Sometimes, but no less compelling, they discover virtues they did not realize they had.

It’s in that broader sense that my baptism of fire in Vietnam has affected much of my fiction.

The phrase, “the joy of battle” occurs frequently in his verses.

In an introduction to the accepts violence as a permanent factor in human life,” Knox continues, “and accepts it without sentimentality, for it is just as sentimental to pretend that war does not have its monstrous ugliness as it is to deny that it has its own strange and fatal beauty.” I wrestled for weeks with the fact that I had loved the war as deeply as I’d hated it.
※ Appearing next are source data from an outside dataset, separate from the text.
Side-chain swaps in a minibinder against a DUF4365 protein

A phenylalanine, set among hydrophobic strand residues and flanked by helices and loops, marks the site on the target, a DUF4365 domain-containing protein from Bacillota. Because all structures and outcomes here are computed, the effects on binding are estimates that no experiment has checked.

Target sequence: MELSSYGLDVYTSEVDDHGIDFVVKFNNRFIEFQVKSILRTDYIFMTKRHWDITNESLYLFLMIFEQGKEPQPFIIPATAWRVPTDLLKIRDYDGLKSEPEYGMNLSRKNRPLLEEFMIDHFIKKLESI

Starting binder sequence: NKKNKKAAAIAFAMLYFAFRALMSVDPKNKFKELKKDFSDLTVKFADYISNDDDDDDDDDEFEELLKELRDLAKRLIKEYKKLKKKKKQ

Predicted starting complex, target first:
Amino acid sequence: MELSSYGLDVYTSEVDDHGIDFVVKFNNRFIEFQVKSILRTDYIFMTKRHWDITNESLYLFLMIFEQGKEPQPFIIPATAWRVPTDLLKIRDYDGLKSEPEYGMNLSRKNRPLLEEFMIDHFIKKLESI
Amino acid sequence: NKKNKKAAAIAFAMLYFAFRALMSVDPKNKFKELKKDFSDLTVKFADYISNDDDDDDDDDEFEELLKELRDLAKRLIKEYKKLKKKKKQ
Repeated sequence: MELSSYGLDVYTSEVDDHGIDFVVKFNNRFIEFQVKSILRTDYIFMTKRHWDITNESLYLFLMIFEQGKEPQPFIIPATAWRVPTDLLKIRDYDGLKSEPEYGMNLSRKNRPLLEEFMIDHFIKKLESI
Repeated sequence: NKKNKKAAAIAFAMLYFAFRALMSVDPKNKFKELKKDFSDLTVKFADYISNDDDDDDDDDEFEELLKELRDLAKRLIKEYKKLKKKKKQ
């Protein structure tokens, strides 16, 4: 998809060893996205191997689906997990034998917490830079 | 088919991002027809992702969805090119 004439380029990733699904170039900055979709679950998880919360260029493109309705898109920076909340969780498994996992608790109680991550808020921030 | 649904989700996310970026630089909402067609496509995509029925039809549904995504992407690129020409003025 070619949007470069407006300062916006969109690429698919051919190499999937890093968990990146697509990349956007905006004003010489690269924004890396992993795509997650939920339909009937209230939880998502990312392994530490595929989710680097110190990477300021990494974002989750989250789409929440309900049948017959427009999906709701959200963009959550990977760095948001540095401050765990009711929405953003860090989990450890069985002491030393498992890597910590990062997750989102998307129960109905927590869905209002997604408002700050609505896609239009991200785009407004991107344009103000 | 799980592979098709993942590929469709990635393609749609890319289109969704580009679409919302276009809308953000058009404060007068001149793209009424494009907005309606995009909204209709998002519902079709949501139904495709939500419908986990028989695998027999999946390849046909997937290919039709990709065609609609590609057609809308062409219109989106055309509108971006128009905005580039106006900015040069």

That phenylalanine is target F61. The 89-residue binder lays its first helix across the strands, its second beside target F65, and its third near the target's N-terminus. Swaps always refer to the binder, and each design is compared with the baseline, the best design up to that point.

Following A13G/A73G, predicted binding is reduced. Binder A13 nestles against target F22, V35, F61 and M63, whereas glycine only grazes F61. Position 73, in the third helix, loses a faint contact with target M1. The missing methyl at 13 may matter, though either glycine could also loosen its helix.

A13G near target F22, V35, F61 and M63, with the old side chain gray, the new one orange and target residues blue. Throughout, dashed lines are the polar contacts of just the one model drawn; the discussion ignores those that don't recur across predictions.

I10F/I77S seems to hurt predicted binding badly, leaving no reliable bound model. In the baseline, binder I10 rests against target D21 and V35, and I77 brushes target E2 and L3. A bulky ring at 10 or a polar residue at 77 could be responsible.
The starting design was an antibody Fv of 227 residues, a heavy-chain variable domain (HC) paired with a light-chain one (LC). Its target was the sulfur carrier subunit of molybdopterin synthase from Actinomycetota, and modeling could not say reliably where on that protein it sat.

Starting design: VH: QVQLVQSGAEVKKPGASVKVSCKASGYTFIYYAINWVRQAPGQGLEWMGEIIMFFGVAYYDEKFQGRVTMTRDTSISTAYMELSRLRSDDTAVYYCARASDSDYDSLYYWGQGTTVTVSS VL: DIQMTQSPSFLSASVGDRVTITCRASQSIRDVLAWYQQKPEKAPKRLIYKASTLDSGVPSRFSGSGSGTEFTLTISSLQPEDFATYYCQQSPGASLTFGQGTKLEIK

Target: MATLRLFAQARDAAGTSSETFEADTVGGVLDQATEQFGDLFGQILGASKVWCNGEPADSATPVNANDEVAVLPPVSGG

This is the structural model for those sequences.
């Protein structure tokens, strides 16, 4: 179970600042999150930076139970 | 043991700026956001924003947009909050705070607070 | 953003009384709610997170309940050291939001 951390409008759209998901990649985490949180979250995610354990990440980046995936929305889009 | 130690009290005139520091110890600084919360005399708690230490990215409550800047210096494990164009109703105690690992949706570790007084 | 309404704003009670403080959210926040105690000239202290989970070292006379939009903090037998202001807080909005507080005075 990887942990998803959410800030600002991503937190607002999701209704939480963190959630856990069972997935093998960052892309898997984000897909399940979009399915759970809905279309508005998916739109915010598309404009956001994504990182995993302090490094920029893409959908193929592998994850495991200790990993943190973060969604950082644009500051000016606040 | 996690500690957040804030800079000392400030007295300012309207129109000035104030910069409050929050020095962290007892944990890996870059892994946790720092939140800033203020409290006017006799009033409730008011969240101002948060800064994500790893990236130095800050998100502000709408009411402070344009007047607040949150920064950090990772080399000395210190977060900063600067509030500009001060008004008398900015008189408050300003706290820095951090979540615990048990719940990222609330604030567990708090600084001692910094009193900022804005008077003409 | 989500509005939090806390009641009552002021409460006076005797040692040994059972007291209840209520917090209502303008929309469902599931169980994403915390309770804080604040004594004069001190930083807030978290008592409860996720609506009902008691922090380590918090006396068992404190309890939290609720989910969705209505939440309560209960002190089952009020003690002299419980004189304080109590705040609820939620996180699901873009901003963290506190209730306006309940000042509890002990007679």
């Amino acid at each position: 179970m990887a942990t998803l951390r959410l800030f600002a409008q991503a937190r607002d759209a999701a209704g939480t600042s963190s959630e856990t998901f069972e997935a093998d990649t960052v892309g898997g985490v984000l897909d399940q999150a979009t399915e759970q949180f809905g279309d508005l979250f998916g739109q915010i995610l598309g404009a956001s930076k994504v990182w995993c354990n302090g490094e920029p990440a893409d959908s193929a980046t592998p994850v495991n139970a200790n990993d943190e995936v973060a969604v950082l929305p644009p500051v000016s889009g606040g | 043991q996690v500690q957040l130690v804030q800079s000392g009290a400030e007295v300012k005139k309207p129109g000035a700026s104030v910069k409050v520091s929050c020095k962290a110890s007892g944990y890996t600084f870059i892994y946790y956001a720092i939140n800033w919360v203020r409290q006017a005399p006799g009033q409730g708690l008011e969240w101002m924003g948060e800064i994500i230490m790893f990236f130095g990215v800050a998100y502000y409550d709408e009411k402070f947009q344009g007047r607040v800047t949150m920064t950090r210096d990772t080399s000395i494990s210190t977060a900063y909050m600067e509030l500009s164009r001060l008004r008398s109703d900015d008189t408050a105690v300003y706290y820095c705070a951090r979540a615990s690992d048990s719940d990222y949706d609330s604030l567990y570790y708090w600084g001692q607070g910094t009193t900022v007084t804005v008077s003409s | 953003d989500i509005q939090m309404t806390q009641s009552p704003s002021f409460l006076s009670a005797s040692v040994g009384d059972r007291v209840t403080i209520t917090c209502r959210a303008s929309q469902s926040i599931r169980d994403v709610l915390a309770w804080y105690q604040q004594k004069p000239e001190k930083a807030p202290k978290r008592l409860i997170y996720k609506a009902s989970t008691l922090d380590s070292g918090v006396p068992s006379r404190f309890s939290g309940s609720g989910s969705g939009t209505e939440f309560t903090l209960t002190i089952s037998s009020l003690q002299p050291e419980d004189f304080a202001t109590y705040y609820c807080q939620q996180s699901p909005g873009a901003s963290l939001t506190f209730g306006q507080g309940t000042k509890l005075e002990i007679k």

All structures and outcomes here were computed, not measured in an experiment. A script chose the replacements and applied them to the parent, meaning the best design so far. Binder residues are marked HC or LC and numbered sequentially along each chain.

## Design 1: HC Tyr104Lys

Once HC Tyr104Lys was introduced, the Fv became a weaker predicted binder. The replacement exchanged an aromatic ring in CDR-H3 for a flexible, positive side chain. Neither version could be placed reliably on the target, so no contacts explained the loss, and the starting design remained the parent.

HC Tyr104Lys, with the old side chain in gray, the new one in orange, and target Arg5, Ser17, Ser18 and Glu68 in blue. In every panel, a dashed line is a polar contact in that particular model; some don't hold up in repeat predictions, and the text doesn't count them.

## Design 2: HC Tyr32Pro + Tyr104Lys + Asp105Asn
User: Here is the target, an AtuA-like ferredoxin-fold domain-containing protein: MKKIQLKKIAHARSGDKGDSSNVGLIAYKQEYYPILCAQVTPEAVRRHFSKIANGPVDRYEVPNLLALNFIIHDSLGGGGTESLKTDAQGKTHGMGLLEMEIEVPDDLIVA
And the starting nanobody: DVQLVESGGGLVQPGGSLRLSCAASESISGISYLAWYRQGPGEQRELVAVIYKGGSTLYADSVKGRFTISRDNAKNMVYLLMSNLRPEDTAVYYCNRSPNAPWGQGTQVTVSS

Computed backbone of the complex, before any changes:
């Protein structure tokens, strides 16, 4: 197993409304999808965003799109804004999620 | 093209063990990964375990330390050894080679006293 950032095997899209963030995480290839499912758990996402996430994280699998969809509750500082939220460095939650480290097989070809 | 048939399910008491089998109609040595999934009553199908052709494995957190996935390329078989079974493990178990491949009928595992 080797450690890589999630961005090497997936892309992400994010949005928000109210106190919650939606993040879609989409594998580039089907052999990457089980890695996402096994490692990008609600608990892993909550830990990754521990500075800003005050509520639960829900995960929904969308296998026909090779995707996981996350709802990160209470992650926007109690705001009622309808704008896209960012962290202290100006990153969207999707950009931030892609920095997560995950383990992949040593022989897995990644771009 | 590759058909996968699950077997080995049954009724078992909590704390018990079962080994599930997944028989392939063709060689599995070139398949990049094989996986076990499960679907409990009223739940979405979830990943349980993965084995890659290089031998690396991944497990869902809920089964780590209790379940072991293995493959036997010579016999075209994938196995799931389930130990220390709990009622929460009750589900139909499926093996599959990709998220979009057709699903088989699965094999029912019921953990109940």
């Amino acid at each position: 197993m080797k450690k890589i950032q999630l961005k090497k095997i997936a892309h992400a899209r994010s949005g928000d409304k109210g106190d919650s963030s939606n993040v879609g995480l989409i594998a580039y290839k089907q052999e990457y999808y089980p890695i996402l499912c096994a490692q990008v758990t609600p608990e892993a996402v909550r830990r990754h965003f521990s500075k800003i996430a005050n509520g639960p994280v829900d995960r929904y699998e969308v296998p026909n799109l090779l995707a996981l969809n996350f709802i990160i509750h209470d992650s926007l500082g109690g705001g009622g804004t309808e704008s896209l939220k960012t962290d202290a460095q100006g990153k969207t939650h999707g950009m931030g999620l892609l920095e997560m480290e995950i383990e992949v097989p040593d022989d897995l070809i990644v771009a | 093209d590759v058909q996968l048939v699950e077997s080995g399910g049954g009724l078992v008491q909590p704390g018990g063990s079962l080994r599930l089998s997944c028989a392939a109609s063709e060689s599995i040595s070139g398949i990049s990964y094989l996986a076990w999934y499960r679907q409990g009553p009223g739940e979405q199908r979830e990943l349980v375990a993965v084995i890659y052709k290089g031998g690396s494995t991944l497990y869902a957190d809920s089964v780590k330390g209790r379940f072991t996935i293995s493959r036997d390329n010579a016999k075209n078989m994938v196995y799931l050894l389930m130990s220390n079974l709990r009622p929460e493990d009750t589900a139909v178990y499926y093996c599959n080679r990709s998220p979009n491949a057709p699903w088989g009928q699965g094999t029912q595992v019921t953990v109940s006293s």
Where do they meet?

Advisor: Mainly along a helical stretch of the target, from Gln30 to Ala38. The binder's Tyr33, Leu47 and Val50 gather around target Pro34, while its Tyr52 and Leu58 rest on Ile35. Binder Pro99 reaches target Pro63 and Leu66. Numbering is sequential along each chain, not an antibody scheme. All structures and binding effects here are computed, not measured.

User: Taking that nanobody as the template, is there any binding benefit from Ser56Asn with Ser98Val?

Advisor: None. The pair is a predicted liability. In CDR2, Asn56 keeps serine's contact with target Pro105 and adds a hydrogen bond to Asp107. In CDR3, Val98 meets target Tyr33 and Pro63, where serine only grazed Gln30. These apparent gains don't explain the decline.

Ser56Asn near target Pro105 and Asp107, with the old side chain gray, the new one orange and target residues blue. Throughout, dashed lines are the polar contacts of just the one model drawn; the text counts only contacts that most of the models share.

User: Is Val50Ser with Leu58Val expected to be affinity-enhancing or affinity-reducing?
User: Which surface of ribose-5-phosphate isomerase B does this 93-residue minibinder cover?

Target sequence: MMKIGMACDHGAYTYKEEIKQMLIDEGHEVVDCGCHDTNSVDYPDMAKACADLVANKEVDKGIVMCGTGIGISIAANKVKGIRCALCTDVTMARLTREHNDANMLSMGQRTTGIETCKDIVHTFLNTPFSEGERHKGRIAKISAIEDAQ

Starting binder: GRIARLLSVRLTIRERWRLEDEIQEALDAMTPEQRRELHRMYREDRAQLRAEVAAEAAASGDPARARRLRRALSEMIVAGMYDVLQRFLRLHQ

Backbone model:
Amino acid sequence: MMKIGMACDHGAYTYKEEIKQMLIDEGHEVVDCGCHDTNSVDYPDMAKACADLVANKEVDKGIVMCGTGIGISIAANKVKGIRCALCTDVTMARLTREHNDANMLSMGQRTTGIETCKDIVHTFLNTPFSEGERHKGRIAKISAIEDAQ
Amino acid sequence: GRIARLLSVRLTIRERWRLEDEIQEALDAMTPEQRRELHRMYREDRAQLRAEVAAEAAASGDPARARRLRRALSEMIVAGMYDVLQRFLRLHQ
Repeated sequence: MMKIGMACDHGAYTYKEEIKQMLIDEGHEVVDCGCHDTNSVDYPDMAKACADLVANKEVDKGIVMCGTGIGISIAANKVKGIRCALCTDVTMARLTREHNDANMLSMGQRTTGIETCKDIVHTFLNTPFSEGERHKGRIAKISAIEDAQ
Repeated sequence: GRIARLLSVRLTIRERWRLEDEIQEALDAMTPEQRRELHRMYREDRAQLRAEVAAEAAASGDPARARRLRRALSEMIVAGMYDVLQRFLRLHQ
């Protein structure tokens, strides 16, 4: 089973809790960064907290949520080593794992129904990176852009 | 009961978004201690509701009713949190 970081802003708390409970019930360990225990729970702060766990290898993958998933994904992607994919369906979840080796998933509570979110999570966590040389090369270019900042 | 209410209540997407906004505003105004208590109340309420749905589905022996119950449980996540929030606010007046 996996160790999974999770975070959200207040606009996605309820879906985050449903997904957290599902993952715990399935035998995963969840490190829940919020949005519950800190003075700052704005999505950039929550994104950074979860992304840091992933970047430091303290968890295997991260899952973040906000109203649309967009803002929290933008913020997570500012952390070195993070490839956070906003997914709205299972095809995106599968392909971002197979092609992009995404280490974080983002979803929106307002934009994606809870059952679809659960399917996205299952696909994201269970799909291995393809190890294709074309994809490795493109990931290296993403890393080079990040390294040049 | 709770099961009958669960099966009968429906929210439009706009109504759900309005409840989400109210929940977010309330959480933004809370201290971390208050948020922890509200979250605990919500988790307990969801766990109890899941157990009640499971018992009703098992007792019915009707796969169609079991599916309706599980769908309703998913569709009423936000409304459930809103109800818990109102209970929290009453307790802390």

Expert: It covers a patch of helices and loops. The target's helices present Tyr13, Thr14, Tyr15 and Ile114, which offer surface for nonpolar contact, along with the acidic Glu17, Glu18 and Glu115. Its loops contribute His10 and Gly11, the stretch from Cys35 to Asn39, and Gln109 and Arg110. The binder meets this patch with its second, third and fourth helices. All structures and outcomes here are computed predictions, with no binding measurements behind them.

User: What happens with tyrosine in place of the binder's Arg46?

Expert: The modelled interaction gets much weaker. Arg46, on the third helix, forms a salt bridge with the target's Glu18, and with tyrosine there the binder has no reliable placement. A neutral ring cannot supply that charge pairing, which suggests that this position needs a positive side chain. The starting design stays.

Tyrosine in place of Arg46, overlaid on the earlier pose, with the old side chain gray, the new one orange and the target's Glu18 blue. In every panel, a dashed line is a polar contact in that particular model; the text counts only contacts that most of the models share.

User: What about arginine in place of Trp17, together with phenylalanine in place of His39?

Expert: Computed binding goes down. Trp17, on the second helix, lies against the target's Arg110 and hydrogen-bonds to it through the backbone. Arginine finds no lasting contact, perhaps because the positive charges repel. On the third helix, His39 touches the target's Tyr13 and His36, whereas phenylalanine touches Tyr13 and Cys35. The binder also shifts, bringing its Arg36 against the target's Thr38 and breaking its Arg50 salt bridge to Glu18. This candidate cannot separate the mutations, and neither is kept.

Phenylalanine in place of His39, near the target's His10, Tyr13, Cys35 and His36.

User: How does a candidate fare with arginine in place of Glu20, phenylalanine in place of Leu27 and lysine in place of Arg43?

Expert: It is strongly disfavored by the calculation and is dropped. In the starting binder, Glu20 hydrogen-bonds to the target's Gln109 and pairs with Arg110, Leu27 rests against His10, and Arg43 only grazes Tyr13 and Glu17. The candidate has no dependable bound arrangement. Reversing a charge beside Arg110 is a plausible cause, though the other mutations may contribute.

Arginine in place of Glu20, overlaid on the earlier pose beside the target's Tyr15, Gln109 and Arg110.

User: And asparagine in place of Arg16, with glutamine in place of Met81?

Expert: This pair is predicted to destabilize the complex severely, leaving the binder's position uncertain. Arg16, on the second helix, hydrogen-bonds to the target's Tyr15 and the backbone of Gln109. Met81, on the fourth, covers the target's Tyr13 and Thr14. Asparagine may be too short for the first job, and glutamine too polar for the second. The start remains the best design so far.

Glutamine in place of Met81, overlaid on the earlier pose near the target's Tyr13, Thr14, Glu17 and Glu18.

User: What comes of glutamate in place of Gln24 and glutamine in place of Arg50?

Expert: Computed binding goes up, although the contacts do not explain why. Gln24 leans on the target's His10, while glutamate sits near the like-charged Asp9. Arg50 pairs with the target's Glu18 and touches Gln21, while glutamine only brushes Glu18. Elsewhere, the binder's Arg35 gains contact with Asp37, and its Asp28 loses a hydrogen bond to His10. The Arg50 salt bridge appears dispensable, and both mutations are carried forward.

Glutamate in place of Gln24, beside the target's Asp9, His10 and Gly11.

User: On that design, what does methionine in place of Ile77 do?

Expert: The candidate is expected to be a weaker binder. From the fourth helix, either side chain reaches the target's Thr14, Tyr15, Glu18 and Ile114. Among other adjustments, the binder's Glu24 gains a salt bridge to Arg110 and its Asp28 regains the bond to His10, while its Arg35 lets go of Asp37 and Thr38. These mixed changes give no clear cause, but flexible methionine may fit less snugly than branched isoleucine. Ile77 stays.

Some drill down and discover that they don’t have any. ”is simply a story about war, about the things men do in war and the things war does to them.” To expand on that thought a bit—the things men do in war is often a measure of the things it has done to them I began the book in the spring of 1967 in the bachelor officer’s quarters at Camp Lejeune, North Carolina, and finished it in a cabin in Pine Creek, Montana, in the fall of 1976. Anger and fear—for a long time, I couldn’t sleep without a loaded gun at my bedside.

Guilt—I was almost court-martialed after my platoon killed two Vietnamese civilians mistaken for Viet Cong.